Nella sentenza n. 15304 del 17 luglio 2020 la Corte di Cassazione chiarisce quale sia l'onere probatorio a carico dell'appaltatore nel caso di recesso del committente dal contratto di appalto.
Giovedi 6 Agosto 2020 |
Il caso: Il Tribunale di Cuneo dichiarava che tra il Condominio beta e l'impresa Alfa era stato concluso un contratto di appalto dal quale il Condominio era receduto ex articolo 1671 c.c. e rigettava la domanda di condanna del Condominio al risarcimento del danno.
Contro la sentenza proponeva appello l'impresa Alfa lamentando che il Tribunale non aveva provveduto alla liquidazione equitativa del danno ex articolo 1226 c.c., dal medesimo patito; si costituiva in giudizio il Condominio, assumendo che l'impresa non aveva dimostrato ne' le spese sostenute, ne' i lavori eseguiti, ne' il mancato guadagno.

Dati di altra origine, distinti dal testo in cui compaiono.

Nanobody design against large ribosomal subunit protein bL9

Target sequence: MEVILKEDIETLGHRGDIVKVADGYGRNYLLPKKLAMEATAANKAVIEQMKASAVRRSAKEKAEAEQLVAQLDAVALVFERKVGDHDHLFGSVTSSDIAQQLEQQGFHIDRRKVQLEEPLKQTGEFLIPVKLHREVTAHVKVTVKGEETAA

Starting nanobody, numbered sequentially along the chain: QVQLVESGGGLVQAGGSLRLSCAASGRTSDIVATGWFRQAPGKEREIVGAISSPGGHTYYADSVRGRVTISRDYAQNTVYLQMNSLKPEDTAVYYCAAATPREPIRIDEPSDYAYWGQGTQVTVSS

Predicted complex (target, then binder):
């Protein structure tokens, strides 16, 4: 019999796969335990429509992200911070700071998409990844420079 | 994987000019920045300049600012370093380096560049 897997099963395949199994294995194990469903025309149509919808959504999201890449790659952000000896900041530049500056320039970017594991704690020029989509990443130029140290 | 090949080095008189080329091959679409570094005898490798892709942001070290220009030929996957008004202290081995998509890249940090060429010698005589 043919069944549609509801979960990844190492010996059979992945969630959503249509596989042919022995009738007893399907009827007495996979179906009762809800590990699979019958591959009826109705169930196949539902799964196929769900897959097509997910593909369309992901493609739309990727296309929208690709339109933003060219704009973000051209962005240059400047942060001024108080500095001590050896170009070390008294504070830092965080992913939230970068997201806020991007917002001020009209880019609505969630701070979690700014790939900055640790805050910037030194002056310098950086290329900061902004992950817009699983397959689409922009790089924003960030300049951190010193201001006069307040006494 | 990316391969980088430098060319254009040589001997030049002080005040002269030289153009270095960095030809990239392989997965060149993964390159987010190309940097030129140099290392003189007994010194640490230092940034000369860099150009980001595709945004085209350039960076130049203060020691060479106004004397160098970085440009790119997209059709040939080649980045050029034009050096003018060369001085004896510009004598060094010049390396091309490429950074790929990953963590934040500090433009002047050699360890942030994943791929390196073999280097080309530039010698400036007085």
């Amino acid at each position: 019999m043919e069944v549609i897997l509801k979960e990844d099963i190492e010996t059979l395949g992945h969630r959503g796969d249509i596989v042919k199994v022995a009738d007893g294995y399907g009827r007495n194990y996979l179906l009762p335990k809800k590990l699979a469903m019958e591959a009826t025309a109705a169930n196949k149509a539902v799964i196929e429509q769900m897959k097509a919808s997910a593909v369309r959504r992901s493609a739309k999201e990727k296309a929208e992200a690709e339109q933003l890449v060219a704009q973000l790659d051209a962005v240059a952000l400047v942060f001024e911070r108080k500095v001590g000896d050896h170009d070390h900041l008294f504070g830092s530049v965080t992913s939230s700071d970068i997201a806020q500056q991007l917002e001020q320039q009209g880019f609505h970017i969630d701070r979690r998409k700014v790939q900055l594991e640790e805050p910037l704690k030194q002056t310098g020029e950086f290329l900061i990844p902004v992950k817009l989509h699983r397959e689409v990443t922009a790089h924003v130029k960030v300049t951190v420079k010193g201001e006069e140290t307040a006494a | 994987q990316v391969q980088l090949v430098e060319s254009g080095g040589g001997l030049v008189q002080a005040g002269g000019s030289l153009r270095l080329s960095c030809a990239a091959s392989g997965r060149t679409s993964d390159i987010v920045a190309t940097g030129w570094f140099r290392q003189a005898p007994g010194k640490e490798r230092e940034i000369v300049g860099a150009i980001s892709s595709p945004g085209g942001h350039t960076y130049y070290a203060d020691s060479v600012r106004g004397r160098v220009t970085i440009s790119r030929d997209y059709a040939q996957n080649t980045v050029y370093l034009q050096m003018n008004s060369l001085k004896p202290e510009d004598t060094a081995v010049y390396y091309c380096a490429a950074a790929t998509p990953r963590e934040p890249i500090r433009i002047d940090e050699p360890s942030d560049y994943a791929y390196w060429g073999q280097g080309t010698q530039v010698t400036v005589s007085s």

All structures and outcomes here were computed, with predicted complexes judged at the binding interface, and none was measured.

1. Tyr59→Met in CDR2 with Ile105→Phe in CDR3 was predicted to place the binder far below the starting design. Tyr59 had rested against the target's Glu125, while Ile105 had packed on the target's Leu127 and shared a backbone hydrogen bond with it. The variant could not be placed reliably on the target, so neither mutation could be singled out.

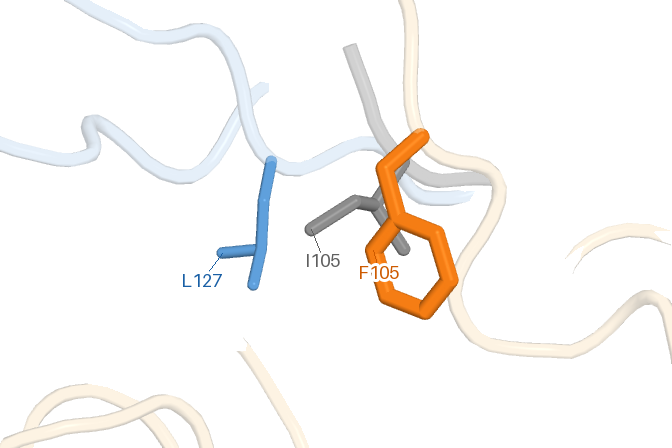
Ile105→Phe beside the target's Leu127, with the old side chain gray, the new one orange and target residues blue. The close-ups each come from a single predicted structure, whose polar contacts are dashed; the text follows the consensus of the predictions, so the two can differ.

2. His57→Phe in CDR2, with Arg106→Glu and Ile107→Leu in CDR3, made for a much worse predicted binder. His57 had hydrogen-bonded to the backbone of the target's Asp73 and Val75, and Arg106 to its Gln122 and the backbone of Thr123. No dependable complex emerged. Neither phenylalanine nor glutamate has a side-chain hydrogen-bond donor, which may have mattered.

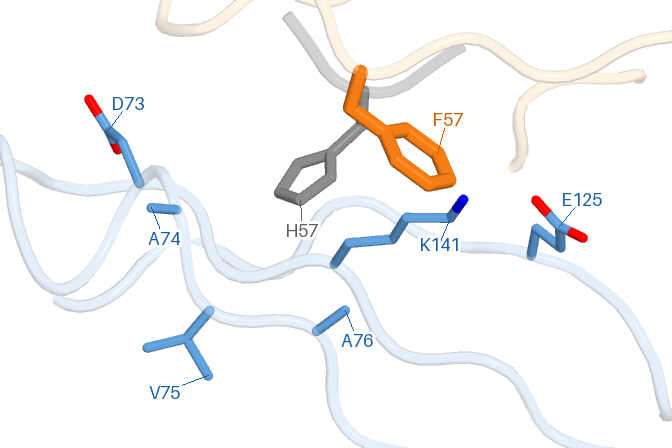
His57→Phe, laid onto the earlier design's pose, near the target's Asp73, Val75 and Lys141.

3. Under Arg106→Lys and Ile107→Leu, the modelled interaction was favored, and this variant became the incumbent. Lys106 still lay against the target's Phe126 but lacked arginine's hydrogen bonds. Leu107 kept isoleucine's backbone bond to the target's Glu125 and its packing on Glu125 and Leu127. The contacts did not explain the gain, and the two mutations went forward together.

La Corte d'Appello accoglieva in parte l'appello e, nello specifico, accoglieva la domanda di indennizzo per lucro cessante: per la Corte di merito è notorio che la parte contrattuale che subisca l'interruzione di un rapporto in essere venga privata dell'utile che dall'esecuzione del contratto le sarebbe derivato, ove controparte non dimostri (come nella specie) un aliunde perceptum; riconosceva quindi in favore dell'impresa la percentuale del 10% del corrispettivo imponibile dell'appalto, e cio' analogamente a quanto previsto in materia di appalti pubblici.
Il Condominio ricorre in Cassazione per la riforma della sentenza di secondo grado, lamentando:
- violazione delle norme che regolano l'onere della prova;
- nonche' violazione del principio di vicinanza della prova ex articolo 2697 c.c., in relazione all'affermazione secondo cui sarebbe stato onere di parte convenuta dimostrare l'aliunde perceptum dell'impresa.
Per la Suprema Corte il motivo è fondato: in materia di appalto è orientamento costante che:
a) in ipotesi di recesso unilaterale del committente dal contratto d'appalto, ai sensi dell'articolo 1671 c.c., grava sull'appaltatore, che chiede di essere indennizzato del mancato guadagno, l'onere di dimostrare quale sarebbe stato l'utile netto da lui conseguibile con l'esecuzione delle opere appaltate, costituito dalla differenza tra il pattuito prezzo globale dell'appalto e le spese che si sarebbero rese necessarie per la realizzazione delle opere, restando salva per il committente la facolta' di provare che l'interruzione dell'appalto non ha impedito all'appaltatore di realizzare guadagni sostitutivi ovvero gli ha procurato vantaggi diversi;
b) la Corte distrettuale ha, viceversa erroneamente affermato, mediante l'apodittico richiamo al fatto notorio, che la (non altrimenti provata) sussistenza dell'an del pregiudizio dovrebbe ritenersi dimostrata non gia' in ragione della prova offerta dall'appaltatore, bensi' della mancata allegazione da parte del committente dall'aliunde perceptum.